Additional Information
- Discovered: Bart Bok, 1940s

= Bok globule =

Isolated, small, and opaque nebula

In astronomy, Bok globules are isolated and relatively small dark nebulae containing dense cosmic dust and gas from which star formation may take place. Bok globules are found within H II regions, and typically have a mass of about two to 50 solar masses contained within a region about a light year or so across (about 4.5×10^47 m3). They contain molecular hydrogen (H_{2}), carbon oxides and helium, and around 1% (by mass) silicate dust. Bok globules most commonly result in the formation of double- or multiple-star systems.

== History ==
Bok globules were first observed by astronomer Bart Bok in the 1940s. In an article published in 1947, he and Edith F. Reilly hypothesized that these clouds were "similar to insect's cocoons" that were undergoing gravitational collapse to form new stars, from which stars and star clusters were born.
This hypothesis was difficult to verify due to the observational difficulties of establishing what was happening inside a dense dark cloud that obscured all visible light emitted from within it.

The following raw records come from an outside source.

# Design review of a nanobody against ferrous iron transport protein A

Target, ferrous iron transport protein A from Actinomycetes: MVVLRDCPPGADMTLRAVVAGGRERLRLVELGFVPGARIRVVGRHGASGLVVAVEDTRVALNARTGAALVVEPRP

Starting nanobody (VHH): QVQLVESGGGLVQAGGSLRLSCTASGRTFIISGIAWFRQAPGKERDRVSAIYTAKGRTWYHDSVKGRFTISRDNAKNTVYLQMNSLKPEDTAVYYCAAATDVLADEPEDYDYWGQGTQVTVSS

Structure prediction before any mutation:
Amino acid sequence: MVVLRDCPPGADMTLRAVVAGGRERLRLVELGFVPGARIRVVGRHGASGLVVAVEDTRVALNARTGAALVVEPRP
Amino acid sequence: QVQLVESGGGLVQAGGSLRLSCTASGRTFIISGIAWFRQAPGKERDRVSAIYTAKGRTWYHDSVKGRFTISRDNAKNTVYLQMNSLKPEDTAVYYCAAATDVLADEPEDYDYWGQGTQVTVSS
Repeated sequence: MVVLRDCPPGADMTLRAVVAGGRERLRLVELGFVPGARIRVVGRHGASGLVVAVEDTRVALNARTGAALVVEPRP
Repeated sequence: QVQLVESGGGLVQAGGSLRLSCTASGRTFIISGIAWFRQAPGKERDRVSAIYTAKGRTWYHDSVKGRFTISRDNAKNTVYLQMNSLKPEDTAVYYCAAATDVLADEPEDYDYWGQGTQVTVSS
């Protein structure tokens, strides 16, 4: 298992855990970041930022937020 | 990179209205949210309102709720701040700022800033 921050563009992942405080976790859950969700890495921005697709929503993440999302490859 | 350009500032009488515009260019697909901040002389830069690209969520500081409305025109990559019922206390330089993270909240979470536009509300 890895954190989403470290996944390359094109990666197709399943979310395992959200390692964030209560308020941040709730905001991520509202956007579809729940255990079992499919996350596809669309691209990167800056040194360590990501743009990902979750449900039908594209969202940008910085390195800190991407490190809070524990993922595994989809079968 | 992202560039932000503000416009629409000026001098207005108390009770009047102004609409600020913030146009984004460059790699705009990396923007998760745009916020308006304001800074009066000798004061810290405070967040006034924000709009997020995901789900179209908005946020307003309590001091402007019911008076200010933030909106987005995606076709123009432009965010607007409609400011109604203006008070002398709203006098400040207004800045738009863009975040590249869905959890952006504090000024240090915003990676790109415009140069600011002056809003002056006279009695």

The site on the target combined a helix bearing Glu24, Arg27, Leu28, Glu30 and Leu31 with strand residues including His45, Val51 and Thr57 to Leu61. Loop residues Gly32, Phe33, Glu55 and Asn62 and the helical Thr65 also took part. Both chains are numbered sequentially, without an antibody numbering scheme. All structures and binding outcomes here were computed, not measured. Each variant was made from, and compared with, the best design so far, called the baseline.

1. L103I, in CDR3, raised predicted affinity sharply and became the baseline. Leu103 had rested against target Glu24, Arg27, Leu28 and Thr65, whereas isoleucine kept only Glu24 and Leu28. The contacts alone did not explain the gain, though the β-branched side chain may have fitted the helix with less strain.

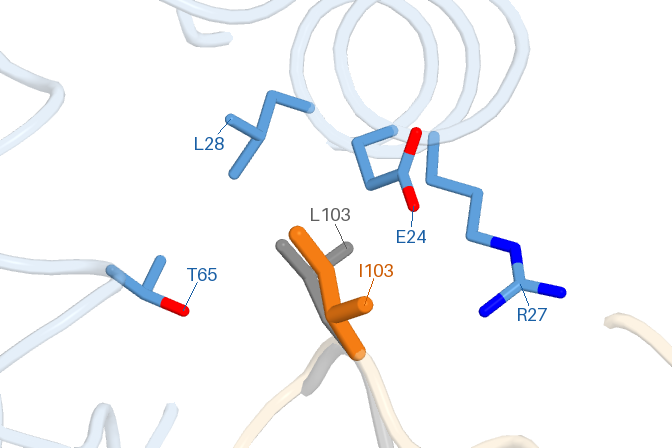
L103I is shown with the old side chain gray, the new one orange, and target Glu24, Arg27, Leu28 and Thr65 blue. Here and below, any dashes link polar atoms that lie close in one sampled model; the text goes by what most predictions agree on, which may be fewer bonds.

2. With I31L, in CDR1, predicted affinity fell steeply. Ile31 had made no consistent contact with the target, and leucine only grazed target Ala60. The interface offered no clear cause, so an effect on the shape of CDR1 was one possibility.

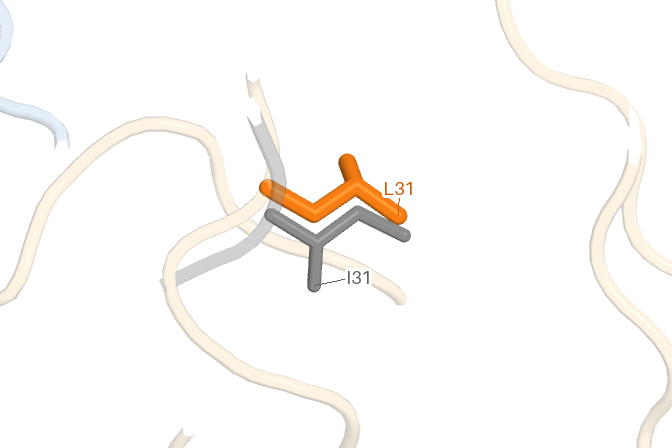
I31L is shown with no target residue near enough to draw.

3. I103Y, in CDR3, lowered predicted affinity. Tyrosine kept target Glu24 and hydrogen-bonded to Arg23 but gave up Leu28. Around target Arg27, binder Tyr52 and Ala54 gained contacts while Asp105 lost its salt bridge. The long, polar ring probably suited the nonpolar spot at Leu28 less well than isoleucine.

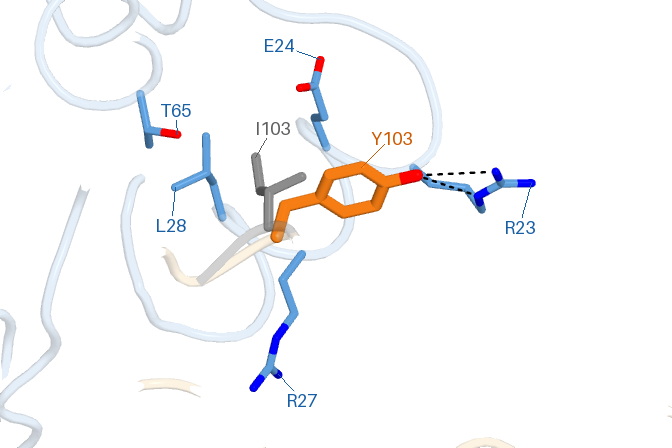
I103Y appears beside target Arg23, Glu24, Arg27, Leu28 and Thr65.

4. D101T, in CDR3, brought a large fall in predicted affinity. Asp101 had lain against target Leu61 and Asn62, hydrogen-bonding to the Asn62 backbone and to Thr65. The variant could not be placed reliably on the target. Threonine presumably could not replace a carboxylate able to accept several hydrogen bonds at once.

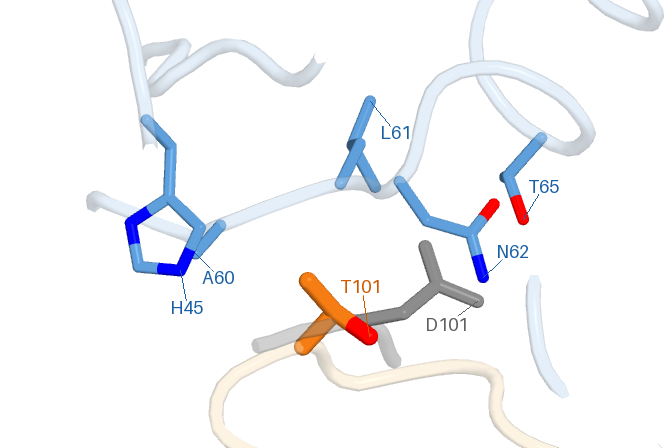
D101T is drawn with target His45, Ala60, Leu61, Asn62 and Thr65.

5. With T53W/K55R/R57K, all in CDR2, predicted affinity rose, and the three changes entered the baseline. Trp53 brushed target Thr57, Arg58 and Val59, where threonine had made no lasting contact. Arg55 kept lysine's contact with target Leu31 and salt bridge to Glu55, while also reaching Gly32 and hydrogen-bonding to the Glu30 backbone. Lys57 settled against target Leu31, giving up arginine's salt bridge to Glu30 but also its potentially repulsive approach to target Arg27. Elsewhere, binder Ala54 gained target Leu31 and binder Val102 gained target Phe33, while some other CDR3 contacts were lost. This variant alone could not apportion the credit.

An analysis of near-infrared observations published in 1990 confirmed that stars were being born inside Bok globules. Further observations have revealed that some Bok globules contain embedded warm sources, some contain Herbig–Haro objects, and some show outflows of molecular gas. Millimeter-wave emission line studies have provided evidence for the infall of material onto an accreting protostar.
It is now thought that a typical Bok globule contains about 10 solar masses of material in a region about a light-year or so across, and that Bok globules most commonly result in the formation of double- or multiple-star systems.

Bok globules are still a subject of intense research. Known to be some of the coldest objects in the natural universe, their structure and density remain something of a mystery. Methods applied so far have relied on column density derived from near-infrared extinction and even star counting in a bid to probe these objects further.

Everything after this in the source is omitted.